[MATERIAL SUPPLIED — start]

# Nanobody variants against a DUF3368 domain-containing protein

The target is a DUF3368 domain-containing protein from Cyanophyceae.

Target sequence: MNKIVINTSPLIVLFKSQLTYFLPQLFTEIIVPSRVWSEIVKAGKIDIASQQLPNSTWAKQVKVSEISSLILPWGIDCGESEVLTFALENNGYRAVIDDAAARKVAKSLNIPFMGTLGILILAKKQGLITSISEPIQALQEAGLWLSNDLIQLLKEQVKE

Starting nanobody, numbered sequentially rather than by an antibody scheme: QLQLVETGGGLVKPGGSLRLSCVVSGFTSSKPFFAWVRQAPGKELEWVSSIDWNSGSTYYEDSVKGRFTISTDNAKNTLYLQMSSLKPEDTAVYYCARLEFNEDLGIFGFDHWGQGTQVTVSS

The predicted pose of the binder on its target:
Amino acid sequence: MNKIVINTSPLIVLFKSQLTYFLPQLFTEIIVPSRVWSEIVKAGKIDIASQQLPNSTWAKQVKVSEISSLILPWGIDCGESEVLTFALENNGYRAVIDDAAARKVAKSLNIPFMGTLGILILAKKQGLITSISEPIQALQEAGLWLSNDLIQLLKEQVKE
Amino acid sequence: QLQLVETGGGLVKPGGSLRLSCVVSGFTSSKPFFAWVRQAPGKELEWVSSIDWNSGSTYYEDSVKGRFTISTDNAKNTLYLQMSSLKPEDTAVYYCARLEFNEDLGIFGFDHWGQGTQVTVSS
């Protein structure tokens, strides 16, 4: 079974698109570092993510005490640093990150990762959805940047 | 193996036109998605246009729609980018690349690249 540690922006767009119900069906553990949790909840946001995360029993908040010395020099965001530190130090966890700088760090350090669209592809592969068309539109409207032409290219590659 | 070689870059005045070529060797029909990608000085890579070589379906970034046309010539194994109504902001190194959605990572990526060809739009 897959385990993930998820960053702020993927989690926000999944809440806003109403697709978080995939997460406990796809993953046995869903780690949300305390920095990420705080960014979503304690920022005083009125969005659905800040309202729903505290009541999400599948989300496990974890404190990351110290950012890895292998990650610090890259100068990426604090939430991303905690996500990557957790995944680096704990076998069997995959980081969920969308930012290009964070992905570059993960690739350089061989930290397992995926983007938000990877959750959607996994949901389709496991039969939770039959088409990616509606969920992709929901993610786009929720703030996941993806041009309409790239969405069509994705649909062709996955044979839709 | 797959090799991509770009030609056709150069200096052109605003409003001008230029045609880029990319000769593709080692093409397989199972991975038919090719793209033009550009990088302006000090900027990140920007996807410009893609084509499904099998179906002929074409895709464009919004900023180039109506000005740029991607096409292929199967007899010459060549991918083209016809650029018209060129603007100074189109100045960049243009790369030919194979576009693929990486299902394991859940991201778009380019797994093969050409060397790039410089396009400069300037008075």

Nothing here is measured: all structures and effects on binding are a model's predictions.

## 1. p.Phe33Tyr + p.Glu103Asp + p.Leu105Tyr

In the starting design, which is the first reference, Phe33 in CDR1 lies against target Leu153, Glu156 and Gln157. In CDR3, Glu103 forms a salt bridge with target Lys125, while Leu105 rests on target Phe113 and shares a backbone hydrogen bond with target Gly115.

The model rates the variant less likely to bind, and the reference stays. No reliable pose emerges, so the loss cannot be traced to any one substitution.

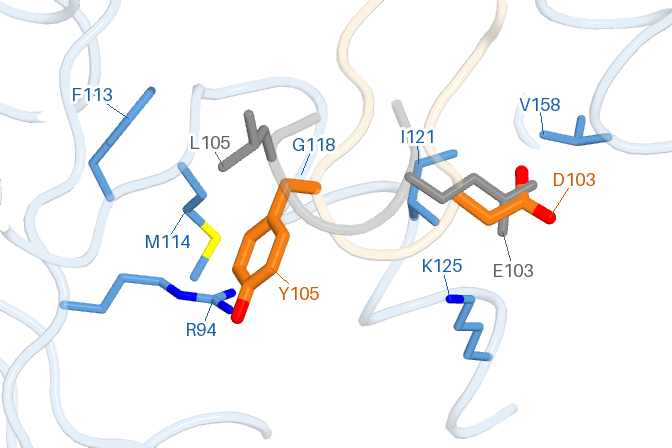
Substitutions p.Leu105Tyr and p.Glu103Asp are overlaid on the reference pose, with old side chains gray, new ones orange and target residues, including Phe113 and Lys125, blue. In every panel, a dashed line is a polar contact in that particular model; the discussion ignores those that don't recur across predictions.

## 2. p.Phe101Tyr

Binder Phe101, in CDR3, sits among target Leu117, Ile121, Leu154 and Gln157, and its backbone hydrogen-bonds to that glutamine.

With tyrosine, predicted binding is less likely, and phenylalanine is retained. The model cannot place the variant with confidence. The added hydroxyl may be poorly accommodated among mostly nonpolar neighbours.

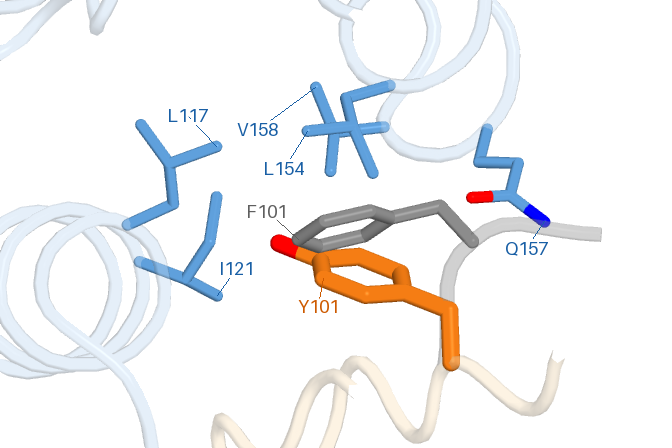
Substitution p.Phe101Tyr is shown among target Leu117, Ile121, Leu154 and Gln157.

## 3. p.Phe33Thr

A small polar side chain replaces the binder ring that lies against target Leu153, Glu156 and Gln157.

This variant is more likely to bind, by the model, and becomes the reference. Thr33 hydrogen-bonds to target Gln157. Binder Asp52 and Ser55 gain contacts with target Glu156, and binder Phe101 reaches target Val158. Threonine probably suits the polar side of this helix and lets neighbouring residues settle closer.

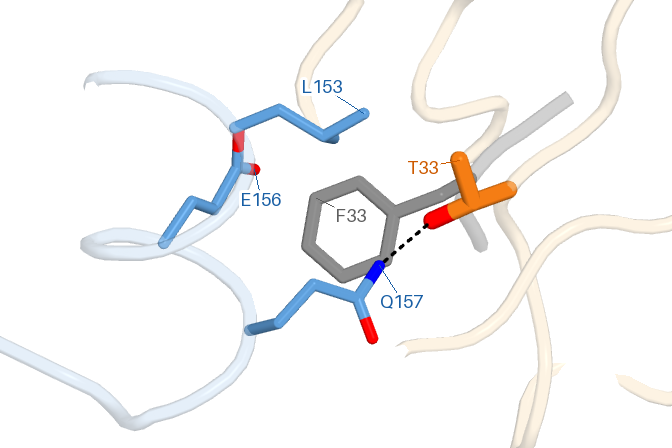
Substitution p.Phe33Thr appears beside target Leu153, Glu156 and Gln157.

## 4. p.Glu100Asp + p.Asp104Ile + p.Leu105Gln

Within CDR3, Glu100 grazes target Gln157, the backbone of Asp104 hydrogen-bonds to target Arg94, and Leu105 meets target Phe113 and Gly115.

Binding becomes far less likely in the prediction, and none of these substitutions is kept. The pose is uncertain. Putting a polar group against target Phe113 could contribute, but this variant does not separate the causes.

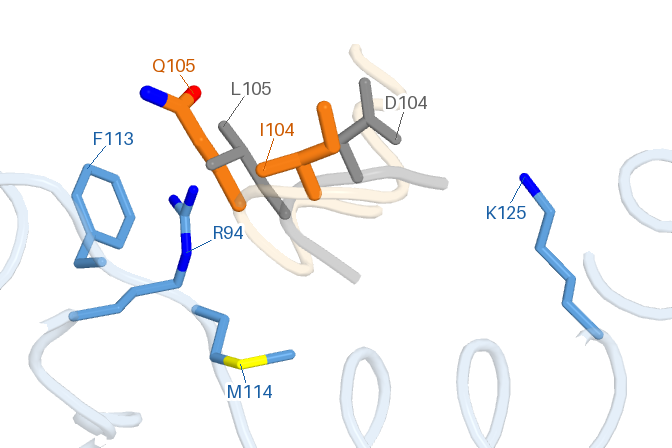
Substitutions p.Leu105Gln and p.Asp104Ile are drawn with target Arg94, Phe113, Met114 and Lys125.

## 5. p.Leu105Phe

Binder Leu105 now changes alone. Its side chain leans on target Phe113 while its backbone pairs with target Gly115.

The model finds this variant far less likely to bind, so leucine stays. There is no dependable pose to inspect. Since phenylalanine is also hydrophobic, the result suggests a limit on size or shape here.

[MATERIAL SUPPLIED — finish]

WHAT NEEDS TO BE DONE:
Nothing but an exact copy of the data, without its images, should make up your answer.

COMPLETED EXERCISE:
# Nanobody variants against a DUF3368 domain-containing protein

The target is a DUF3368 domain-containing protein from Cyanophyceae.

Target sequence: MNKIVINTSPLIVLFKSQLTYFLPQLFTEIIVPSRVWSEIVKAGKIDIASQQLPNSTWAKQVKVSEISSLILPWGIDCGESEVLTFALENNGYRAVIDDAAARKVAKSLNIPFMGTLGILILAKKQGLITSISEPIQALQEAGLWLSNDLIQLLKEQVKE

Starting nanobody, numbered sequentially rather than by an antibody scheme: QLQLVETGGGLVKPGGSLRLSCVVSGFTSSKPFFAWVRQAPGKELEWVSSIDWNSGSTYYEDSVKGRFTISTDNAKNTLYLQMSSLKPEDTAVYYCARLEFNEDLGIFGFDHWGQGTQVTVSS

The predicted pose of the binder on its target:
Amino acid sequence: MNKIVINTSPLIVLFKSQLTYFLPQLFTEIIVPSRVWSEIVKAGKIDIASQQLPNSTWAKQVKVSEISSLILPWGIDCGESEVLTFALENNGYRAVIDDAAARKVAKSLNIPFMGTLGILILAKKQGLITSISEPIQALQEAGLWLSNDLIQLLKEQVKE
Amino acid sequence: QLQLVETGGGLVKPGGSLRLSCVVSGFTSSKPFFAWVRQAPGKELEWVSSIDWNSGSTYYEDSVKGRFTISTDNAKNTLYLQMSSLKPEDTAVYYCARLEFNEDLGIFGFDHWGQGTQVTVSS
């Protein structure tokens, strides 16, 4: 079974698109570092993510005490640093990150990762959805940047 | 193996036109998605246009729609980018690349690249 540690922006767009119900069906553990949790909840946001995360029993908040010395020099965001530190130090966890700088760090350090669209592809592969068309539109409207032409290219590659 | 070689870059005045070529060797029909990608000085890579070589379906970034046309010539194994109504902001190194959605990572990526060809739009 897959385990993930998820960053702020993927989690926000999944809440806003109403697709978080995939997460406990796809993953046995869903780690949300305390920095990420705080960014979503304690920022005083009125969005659905800040309202729903505290009541999400599948989300496990974890404190990351110290950012890895292998990650610090890259100068990426604090939430991303905690996500990557957790995944680096704990076998069997995959980081969920969308930012290009964070992905570059993960690739350089061989930290397992995926983007938000990877959750959607996994949901389709496991039969939770039959088409990616509606969920992709929901993610786009929720703030996941993806041009309409790239969405069509994705649909062709996955044979839709 | 797959090799991509770009030609056709150069200096052109605003409003001008230029045609880029990319000769593709080692093409397989199972991975038919090719793209033009550009990088302006000090900027990140920007996807410009893609084509499904099998179906002929074409895709464009919004900023180039109506000005740029991607096409292929199967007899010459060549991918083209016809650029018209060129603007100074189109100045960049243009790369030919194979576009693929990486299902394991859940991201778009380019797994093969050409060397790039410089396009400069300037008075």

Nothing here is measured: all structures and effects on binding are a model's predictions.

## 1. p.Phe33Tyr + p.Glu103Asp + p.Leu105Tyr

In the starting design, which is the first reference, Phe33 in CDR1 lies against target Leu153, Glu156 and Gln157. In CDR3, Glu103 forms a salt bridge with target Lys125, while Leu105 rests on target Phe113 and shares a backbone hydrogen bond with target Gly115.

The model rates the variant less likely to bind, and the reference stays. No reliable pose emerges, so the loss cannot be traced to any one substitution.

Substitutions p.Leu105Tyr and p.Glu103Asp are overlaid on the reference pose, with old side chains gray, new ones orange and target residues, including Phe113 and Lys125, blue. In every panel, a dashed line is a polar contact in that particular model; the discussion ignores those that don't recur across predictions.

## 2. p.Phe101Tyr

Binder Phe101, in CDR3, sits among target Leu117, Ile121, Leu154 and Gln157, and its backbone hydrogen-bonds to that glutamine.

With tyrosine, predicted binding is less likely, and phenylalanine is retained. The model cannot place the variant with confidence. The added hydroxyl may be poorly accommodated among mostly nonpolar neighbours.

Substitution p.Phe101Tyr is shown among target Leu117, Ile121, Leu154 and Gln157.

## 3. p.Phe33Thr

A small polar side chain replaces the binder ring that lies against target Leu153, Glu156 and Gln157.

This variant is more likely to bind, by the model, and becomes the reference. Thr33 hydrogen-bonds to target Gln157. Binder Asp52 and Ser55 gain contacts with target Glu156, and binder Phe101 reaches target Val158. Threonine probably suits the polar side of this helix and lets neighbouring residues settle closer.

Substitution p.Phe33Thr appears beside target Leu153, Glu156 and Gln157.

## 4. p.Glu100Asp + p.Asp104Ile + p.Leu105Gln

Within CDR3, Glu100 grazes target Gln157, the backbone of Asp104 hydrogen-bonds to target Arg94, and Leu105 meets target Phe113 and Gly115.

Binding becomes far less likely in the prediction, and none of these substitutions is kept. The pose is uncertain. Putting a polar group against target Phe113 could contribute, but this variant does not separate the causes.

Substitutions p.Leu105Gln and p.Asp104Ile are drawn with target Arg94, Phe113, Met114 and Lys125.

## 5. p.Leu105Phe

Binder Leu105 now changes alone. Its side chain leans on target Phe113 while its backbone pairs with target Gly115.

The model finds this variant far less likely to bind, so leucine stays. There is no dependable pose to inspect. Since phenylalanine is also hydrophobic, the result suggests a limit on size or shape here.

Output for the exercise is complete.